From the records below, copy out each line that has the word "binding".
==*==
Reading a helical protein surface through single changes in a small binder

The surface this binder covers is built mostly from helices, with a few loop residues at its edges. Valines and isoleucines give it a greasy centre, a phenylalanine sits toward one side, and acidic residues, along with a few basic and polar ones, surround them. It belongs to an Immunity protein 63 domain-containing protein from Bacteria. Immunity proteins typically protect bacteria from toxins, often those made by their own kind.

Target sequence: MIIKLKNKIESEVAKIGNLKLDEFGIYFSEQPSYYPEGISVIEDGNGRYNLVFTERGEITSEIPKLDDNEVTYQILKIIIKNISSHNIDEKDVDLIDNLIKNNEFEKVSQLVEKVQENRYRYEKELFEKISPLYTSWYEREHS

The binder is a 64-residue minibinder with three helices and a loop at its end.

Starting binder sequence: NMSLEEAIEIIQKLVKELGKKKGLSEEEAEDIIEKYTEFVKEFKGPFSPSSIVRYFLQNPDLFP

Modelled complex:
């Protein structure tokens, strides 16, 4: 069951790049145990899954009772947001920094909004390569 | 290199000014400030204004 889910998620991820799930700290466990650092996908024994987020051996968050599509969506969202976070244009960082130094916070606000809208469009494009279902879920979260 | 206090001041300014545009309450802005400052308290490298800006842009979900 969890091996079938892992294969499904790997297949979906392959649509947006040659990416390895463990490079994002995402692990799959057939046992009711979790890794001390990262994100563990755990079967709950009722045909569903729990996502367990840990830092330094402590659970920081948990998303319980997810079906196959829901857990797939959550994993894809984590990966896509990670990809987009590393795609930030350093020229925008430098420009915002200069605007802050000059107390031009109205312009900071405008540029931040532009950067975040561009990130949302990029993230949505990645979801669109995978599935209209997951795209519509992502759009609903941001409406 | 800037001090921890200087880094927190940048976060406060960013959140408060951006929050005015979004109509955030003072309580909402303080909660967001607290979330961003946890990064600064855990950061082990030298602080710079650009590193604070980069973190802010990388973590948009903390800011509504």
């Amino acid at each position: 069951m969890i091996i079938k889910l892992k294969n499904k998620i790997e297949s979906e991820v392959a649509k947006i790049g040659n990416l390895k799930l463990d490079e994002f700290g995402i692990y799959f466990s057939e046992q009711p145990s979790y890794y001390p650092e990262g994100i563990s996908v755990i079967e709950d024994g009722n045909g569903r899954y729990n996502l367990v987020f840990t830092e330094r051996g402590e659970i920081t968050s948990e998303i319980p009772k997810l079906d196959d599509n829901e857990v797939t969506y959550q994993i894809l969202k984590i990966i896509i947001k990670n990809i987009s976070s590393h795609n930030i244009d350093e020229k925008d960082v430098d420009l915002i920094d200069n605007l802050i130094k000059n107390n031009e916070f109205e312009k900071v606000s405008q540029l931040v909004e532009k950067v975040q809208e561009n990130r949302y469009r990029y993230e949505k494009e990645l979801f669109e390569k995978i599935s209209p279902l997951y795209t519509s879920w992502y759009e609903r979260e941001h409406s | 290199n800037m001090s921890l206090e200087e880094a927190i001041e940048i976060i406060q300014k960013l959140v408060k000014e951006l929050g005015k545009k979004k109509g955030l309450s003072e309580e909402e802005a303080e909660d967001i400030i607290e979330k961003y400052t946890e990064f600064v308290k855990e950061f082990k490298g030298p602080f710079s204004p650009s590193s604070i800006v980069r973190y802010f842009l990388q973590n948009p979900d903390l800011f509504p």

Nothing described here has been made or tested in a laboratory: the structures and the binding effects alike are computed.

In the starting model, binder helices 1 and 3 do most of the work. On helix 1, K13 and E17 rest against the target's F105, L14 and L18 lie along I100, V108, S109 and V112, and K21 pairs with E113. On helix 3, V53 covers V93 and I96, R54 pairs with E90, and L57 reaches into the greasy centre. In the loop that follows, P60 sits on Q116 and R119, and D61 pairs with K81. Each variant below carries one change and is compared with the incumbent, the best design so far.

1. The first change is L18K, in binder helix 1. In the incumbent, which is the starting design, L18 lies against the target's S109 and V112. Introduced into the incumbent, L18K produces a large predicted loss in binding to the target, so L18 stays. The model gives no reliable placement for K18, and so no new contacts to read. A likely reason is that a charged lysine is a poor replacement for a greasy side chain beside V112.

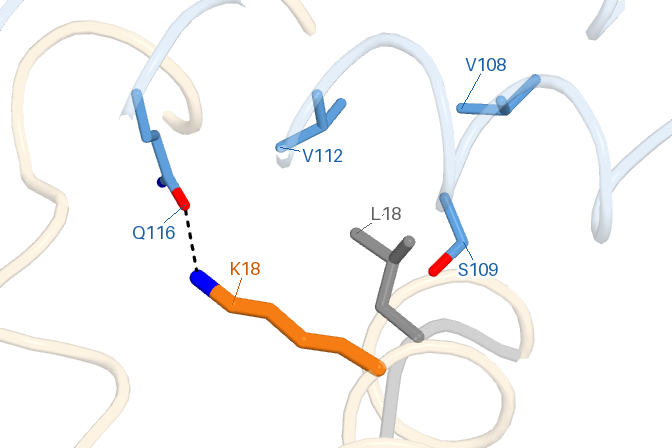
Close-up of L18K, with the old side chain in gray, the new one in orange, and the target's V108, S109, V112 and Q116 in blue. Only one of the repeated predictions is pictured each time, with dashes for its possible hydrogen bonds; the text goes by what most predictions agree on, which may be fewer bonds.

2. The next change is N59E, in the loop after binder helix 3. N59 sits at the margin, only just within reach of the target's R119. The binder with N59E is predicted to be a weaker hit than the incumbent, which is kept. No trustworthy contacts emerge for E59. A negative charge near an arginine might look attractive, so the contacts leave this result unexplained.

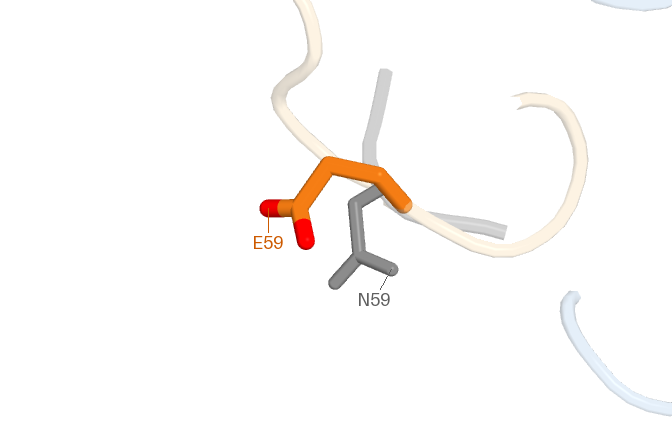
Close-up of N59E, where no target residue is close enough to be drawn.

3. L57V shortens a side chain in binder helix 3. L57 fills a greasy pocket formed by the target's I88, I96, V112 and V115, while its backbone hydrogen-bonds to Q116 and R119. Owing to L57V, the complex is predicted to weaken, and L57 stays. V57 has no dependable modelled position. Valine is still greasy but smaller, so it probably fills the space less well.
==*==
**WRITTEN SOLUTION**.
Nothing described here has been made or tested in a laboratory: the structures and the binding effects alike are computed.
1. The first change is L18K, in binder helix 1. In the incumbent, which is the starting design, L18 lies against the target's S109 and V112. Introduced into the incumbent, L18K produces a large predicted loss in binding to the target, so L18 stays. The model gives no reliable placement for K18, and so no new contacts to read. A likely reason is that a charged lysine is a poor replacement for a greasy side chain beside V112.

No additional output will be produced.